2. Strip the power function extension cable
Cut the power function extension cable in half. Use the wire strippers or scissors to split the four wires apart, about ¾ from the ends. Then cut the last half inch off the middle two wires. Now strip all the wires, leaving about ¼” of wire exposed.
Your wires should appear as those in Figure 4.
3. Connect the wires to the first controller
On the bottom of the motor controllers, there are four labels, one for each connector:
- Power -
- Power +
- Motor +
- Motor -
Unscrew each connector a bit (from the top) and insert the two center power function
extension cable wires from one of the cables into the
Motor + and
terminals (from the side). The order you put them in
determines which direction the motor will spin. For the sake of example,
position the cable so that you can see the studs facing up and insert
the two center wires accordingly. Screw the two motor screws down tight.

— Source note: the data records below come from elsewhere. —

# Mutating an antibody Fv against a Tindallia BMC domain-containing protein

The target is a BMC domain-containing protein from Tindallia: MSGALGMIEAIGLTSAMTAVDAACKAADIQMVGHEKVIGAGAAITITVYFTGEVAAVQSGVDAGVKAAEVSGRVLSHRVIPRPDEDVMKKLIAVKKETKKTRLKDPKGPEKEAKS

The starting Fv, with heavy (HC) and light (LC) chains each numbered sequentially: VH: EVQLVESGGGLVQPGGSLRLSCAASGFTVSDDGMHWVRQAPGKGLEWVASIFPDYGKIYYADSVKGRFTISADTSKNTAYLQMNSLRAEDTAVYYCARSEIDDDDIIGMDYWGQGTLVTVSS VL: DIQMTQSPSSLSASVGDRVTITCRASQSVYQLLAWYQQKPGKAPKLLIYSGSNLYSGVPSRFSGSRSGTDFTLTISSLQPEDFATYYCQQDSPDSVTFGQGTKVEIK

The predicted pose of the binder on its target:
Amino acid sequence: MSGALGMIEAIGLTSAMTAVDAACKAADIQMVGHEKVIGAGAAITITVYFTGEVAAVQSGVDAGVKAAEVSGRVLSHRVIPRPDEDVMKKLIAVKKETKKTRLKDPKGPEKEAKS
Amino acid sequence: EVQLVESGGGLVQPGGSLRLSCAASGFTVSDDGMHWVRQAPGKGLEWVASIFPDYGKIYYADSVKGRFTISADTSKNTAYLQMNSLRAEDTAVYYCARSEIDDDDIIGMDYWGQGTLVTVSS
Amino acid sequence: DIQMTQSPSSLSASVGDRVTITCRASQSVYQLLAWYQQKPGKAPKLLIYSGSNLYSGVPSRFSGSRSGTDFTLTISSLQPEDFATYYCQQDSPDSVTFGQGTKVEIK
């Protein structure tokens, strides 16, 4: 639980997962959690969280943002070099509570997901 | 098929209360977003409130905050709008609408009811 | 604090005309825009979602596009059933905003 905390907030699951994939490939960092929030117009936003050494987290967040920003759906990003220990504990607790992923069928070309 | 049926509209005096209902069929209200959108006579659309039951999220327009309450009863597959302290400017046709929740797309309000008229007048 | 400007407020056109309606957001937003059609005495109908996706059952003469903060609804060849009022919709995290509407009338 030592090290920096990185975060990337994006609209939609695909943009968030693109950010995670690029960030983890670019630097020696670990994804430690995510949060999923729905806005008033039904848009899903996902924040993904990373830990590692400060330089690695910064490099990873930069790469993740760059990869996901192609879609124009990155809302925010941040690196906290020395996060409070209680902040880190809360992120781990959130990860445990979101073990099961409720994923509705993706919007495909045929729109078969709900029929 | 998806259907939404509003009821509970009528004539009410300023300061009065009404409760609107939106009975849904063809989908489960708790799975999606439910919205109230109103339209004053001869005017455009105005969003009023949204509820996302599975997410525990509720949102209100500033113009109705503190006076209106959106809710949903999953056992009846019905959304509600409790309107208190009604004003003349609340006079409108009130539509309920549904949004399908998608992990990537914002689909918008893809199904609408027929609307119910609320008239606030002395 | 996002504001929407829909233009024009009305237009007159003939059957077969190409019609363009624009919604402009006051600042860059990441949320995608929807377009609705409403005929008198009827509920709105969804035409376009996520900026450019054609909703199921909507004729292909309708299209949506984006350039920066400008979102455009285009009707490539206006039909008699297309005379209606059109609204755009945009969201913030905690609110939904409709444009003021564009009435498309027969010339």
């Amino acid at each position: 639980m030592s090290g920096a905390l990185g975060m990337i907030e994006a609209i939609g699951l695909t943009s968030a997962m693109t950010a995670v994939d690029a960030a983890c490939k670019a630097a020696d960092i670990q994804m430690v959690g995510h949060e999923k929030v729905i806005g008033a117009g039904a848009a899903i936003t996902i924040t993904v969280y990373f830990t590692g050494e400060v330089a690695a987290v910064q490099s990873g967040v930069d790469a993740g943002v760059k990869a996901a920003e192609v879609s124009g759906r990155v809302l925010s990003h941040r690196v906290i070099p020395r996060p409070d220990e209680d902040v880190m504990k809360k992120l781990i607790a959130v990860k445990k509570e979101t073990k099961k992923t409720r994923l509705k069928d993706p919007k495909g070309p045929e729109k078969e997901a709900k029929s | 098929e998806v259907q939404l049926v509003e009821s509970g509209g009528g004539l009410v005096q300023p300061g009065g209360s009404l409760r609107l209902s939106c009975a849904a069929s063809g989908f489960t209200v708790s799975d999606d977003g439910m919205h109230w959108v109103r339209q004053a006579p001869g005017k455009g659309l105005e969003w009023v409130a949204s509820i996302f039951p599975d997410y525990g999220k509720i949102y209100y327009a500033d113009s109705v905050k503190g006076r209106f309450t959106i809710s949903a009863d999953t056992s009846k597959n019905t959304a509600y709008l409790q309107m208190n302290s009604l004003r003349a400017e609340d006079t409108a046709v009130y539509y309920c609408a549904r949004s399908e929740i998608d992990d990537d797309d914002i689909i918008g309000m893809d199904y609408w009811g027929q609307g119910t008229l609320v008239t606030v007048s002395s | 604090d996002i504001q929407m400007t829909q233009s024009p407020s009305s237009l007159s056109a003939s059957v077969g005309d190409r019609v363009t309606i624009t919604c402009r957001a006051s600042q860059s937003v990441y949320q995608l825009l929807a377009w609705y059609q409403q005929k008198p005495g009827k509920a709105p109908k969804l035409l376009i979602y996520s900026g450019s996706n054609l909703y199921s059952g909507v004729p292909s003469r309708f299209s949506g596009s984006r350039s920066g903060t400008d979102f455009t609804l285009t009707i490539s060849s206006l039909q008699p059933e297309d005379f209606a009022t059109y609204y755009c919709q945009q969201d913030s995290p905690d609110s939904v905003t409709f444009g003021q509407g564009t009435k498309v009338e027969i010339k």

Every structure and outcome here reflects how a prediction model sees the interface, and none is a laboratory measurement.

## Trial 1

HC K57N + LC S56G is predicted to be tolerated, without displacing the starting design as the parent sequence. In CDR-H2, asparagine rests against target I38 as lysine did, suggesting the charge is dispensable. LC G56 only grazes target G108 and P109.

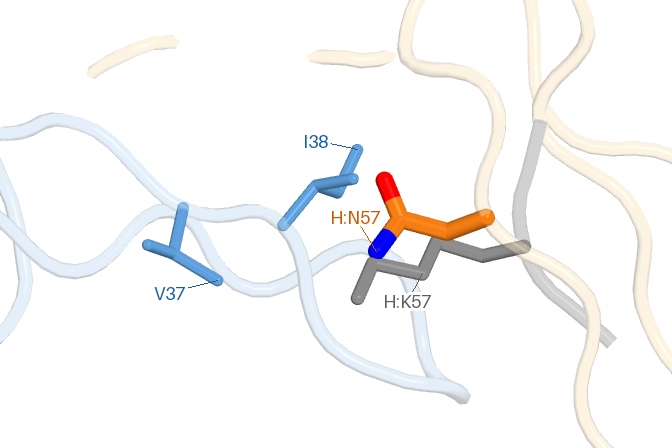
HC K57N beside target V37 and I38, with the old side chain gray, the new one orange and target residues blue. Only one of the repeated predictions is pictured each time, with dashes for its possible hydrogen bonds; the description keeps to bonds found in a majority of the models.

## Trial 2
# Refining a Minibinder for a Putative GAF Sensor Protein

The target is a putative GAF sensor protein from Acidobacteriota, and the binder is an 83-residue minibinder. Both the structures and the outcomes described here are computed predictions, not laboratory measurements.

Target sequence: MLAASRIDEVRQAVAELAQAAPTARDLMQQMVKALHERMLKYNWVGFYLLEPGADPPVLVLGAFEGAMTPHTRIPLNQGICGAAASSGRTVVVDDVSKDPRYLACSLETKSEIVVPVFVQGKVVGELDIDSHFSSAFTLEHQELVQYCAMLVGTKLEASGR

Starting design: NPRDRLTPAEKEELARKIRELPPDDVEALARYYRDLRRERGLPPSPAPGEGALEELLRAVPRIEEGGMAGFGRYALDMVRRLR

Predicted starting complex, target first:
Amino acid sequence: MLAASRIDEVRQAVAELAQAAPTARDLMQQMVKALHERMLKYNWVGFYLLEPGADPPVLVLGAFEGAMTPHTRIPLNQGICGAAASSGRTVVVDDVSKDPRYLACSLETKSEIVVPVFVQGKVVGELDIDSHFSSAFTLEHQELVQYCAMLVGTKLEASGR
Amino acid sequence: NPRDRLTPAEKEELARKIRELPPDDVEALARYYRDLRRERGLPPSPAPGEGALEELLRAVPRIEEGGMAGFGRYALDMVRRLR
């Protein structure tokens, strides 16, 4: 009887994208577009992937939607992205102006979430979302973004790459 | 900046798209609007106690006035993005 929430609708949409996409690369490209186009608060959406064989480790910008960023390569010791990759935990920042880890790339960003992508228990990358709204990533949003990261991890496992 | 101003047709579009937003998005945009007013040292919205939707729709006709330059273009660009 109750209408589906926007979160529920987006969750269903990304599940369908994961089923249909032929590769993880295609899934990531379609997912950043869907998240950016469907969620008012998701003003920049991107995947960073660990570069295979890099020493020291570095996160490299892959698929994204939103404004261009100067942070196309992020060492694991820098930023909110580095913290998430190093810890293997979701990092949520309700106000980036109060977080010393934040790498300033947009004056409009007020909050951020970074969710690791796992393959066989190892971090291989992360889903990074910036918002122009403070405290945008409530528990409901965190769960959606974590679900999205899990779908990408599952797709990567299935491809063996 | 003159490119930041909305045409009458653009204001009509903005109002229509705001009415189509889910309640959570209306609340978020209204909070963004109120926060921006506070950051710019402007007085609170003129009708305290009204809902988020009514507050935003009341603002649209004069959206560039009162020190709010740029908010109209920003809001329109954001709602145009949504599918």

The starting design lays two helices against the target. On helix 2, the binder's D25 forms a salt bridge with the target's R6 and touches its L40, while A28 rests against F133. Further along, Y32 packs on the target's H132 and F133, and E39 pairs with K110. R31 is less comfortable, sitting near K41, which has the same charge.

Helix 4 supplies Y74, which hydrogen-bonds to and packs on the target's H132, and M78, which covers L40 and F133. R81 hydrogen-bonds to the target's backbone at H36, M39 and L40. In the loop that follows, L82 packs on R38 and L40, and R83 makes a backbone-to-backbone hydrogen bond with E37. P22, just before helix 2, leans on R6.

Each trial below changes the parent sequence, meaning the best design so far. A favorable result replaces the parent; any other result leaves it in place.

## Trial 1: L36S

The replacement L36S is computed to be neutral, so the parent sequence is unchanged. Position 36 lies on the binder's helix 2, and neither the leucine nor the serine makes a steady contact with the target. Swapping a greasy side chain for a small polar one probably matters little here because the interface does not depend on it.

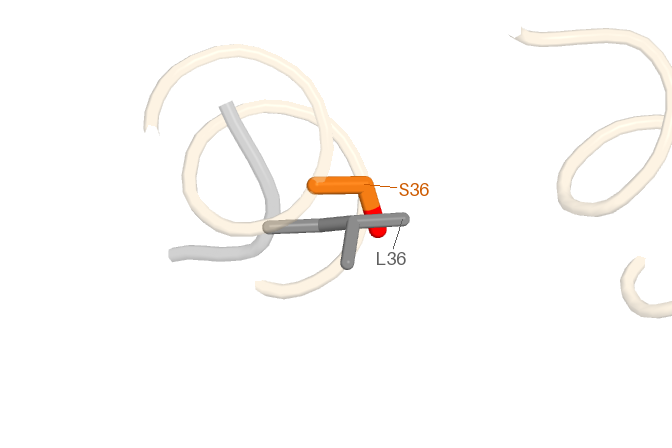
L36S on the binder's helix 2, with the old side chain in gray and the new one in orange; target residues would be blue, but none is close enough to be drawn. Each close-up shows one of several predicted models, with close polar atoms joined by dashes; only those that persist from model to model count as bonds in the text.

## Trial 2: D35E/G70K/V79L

Leave the two outer wires unconnected for now.
Now find and insert the positive and negative wires from the power adapter cable
Power + and
Power - ports. The positive wire should have a white
stripe or line printed on it. Alternatively, you can plug the power adapter in
and measure the voltage using the multimeter. Hook the black cable to the wire
you believe is negative and the red cable to the other wire. If the voltage is
positive, you have properly identified the wires. Note: the voltage may read
high (e.g. 11.25V) when no motor is running.
Unplug the adapter before continuing.
Take the 6” cable you cut and insert one end into the
Power + and
ports as well.
Now take the outer wires of the PF extension cable and insert them into
Power + and
Power -. The negative cable is the one on the right, if
the plug is facing studs up; see Figure 3 above. These two wires are not
required for powering the motors, but will allow you to power an IR receiver
(independent of any connected motors).
Now screw down the two power port screws tight. Figure 5 shows a single motor controller complete - without the 6” wire. Click the image to zoom in and see the routing of each wire. You can narrowly see the white stripe on the positive power adapter cable.
4. Connect the wires to the second controller
Repeat step 3 with the second board, but skip the power adapter cable part. There should only be two wires going into each power port: the 6” wire and the PF extension cable’s outer wires.
You may want to flip the inner PF extension cable wires. If you do this, the motors will spin in opposite directions. I have done this in Figure 6.
If you have a multimeter, you can use it to test for voltages and shorts. Note that the motor output is a PWM signal, which the multimeter may not measure well.
Plug in the power adapter and make sure nothing gets hot or smokes.
Turn one dial on, then off. An LED light should turn on when the dial is turned on. Repeat with the other. If an LED light does not turn on, remove power, make sure all cables are connected securely and your positive and negative wires are proper.
Now attach motors to the PF extension cable ends and turn the dials on. The motors should spin faster as you turn the dial up.
If you have an IR receiver, connect it to the PF extension cable as well. Connect a motor to the IR receiver and use a remote to turn it on and off. NOTE: this can be done as long as the power power adapter is plugged in and is independent of the dial position.
If anything does not turn on, verify all wires go to the proper place. If your motors turn in the wrong direction, flip the two center wires on the corresponding PF extension cable.
You can optionally build a LEGO enclosure. The boards may fit in a 4x4 stud area. Some of the ones I ordered fit fine while others were cut a bit too big.